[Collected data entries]
——————
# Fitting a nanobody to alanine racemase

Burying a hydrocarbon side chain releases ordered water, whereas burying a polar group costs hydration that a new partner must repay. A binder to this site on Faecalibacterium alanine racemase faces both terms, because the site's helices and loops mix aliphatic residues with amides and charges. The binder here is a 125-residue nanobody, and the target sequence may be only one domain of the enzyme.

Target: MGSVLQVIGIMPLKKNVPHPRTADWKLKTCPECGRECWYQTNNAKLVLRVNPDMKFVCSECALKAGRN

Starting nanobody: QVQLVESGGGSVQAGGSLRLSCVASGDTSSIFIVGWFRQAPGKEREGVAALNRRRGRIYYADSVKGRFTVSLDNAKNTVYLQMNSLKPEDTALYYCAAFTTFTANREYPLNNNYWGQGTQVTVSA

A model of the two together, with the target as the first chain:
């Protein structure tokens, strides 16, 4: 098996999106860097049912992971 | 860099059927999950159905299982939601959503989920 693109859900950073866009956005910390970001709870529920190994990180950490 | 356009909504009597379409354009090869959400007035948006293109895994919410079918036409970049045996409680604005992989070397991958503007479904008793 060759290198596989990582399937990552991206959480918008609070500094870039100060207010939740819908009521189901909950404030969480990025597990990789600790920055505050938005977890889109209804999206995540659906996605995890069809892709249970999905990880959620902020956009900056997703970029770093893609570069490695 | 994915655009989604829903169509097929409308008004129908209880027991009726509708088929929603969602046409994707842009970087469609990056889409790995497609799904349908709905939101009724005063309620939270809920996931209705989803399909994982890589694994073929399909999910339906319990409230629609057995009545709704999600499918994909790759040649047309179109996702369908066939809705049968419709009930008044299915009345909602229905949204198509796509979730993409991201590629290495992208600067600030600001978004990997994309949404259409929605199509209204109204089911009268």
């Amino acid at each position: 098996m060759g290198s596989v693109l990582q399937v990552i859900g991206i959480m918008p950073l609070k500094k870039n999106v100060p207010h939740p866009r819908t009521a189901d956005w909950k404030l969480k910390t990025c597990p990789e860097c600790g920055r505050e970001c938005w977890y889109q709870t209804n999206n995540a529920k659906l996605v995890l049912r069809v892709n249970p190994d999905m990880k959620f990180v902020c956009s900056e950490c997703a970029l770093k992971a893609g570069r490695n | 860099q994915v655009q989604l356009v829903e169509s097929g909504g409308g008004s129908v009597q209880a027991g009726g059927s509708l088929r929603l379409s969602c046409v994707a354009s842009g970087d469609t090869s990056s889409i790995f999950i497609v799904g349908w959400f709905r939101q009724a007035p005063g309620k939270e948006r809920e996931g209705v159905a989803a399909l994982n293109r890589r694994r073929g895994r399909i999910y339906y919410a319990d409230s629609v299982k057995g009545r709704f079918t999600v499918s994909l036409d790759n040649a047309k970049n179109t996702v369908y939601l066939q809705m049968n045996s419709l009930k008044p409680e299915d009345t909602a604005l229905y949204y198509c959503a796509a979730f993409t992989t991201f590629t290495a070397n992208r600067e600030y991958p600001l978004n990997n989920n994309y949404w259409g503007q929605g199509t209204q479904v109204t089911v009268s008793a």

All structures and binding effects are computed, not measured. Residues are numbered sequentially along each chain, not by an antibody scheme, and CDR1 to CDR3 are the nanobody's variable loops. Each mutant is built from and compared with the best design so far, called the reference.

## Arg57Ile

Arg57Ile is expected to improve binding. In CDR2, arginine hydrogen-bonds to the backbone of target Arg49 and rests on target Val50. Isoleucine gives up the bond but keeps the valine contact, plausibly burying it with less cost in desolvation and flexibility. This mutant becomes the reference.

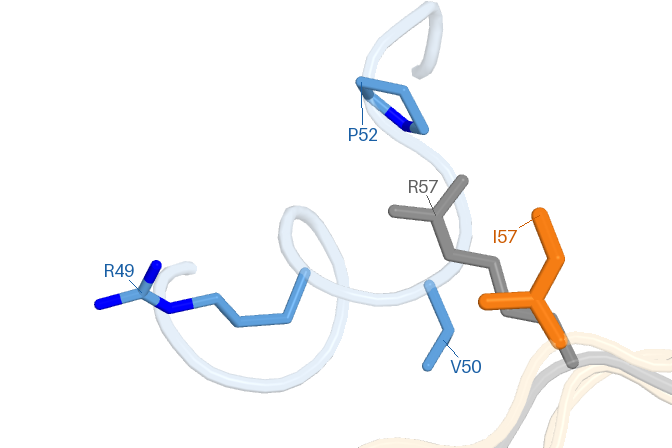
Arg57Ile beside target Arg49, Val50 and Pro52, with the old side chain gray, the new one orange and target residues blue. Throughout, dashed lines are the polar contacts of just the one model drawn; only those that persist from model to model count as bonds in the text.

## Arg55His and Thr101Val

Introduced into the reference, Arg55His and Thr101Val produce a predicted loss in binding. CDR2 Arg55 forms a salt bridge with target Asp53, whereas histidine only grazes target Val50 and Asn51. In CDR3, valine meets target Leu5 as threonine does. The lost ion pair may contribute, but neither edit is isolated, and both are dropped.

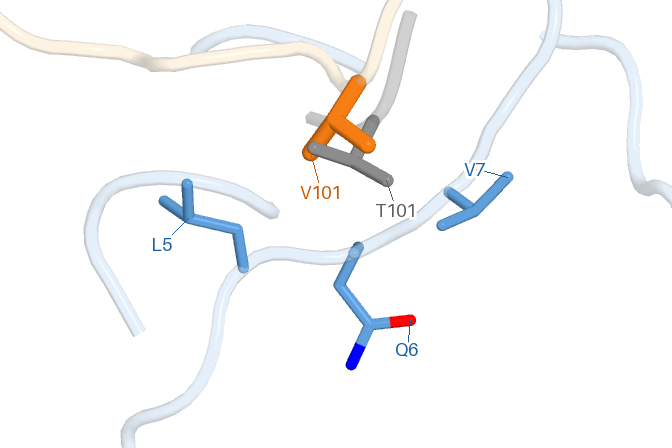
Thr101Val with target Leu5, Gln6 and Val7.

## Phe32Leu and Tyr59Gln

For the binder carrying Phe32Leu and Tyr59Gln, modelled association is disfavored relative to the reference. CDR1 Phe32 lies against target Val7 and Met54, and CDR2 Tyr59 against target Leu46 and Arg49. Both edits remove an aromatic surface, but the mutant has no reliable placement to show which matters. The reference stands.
——————
Please output the exact lines of the records above, beginning with the first and stopping after the line that holds "A model of the", and nothing else.

# Fitting a nanobody to alanine racemase

Burying a hydrocarbon side chain releases ordered water, whereas burying a polar group costs hydration that a new partner must repay. A binder to this site on Faecalibacterium alanine racemase faces both terms, because the site's helices and loops mix aliphatic residues with amides and charges. The binder here is a 125-residue nanobody, and the target sequence may be only one domain of the enzyme.

Target: MGSVLQVIGIMPLKKNVPHPRTADWKLKTCPECGRECWYQTNNAKLVLRVNPDMKFVCSECALKAGRN

Starting nanobody: QVQLVESGGGSVQAGGSLRLSCVASGDTSSIFIVGWFRQAPGKEREGVAALNRRRGRIYYADSVKGRFTVSLDNAKNTVYLQMNSLKPEDTALYYCAAFTTFTANREYPLNNNYWGQGTQVTVSA

A model of the two together, with the target as the first chain:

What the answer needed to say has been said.